*** Data Section Begins ***

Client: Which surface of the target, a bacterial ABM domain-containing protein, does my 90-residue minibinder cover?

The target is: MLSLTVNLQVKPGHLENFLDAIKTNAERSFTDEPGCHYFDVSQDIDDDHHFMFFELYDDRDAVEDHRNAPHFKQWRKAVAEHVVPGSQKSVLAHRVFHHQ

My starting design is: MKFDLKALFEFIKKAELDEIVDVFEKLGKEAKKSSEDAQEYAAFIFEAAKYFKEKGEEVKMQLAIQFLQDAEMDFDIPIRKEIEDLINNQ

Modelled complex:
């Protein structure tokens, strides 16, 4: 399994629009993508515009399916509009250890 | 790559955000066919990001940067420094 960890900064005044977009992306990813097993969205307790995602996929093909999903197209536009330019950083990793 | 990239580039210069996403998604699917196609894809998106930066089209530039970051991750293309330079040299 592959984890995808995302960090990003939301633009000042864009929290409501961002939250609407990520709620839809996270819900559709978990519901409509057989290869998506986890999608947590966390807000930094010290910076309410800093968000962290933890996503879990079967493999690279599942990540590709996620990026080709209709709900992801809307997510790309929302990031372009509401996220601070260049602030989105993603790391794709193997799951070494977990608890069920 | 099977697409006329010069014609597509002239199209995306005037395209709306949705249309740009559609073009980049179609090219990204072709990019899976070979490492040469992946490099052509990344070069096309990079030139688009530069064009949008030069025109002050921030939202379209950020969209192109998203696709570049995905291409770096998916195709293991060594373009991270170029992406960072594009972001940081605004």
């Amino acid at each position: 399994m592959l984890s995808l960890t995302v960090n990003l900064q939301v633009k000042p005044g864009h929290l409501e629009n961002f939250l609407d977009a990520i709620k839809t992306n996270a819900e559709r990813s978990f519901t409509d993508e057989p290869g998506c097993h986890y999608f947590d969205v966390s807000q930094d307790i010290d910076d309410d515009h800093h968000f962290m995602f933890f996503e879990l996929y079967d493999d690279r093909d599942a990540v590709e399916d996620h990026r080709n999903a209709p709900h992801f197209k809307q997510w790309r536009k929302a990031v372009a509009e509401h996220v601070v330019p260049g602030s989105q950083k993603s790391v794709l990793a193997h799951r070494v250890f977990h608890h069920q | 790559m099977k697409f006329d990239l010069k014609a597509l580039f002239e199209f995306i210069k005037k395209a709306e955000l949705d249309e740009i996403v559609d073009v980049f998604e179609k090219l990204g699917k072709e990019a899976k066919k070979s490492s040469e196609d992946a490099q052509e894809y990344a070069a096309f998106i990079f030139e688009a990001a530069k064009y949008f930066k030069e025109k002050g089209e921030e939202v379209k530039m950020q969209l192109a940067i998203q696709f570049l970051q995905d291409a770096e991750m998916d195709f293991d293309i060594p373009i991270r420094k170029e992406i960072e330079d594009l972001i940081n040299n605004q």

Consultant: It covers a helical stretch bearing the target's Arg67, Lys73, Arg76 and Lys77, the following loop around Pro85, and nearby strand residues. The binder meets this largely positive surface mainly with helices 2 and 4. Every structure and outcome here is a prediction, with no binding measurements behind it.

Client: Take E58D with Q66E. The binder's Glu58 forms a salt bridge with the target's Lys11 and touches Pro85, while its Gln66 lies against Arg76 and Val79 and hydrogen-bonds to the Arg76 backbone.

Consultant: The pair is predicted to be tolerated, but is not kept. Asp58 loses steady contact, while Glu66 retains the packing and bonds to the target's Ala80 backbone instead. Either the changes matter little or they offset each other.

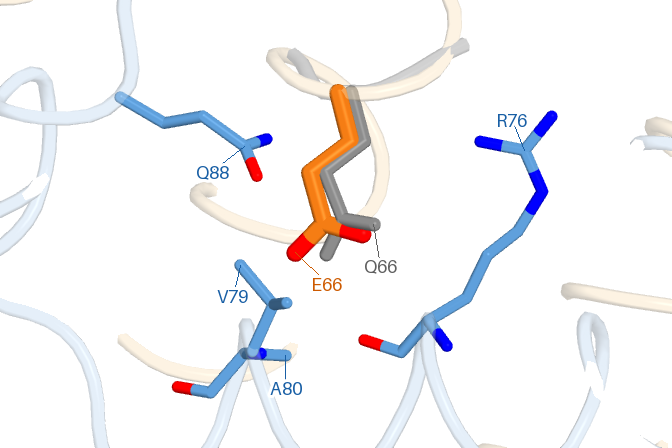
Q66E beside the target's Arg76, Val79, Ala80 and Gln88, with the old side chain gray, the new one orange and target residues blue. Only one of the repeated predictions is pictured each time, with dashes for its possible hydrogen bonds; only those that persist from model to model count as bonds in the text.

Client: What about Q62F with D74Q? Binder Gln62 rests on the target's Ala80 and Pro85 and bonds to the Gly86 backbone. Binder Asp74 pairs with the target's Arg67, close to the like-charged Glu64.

*** Data Section Ends ***

## Problem description
Report the number of lines in these entries that hold the word "Client". Add nothing else.

## Answer box
3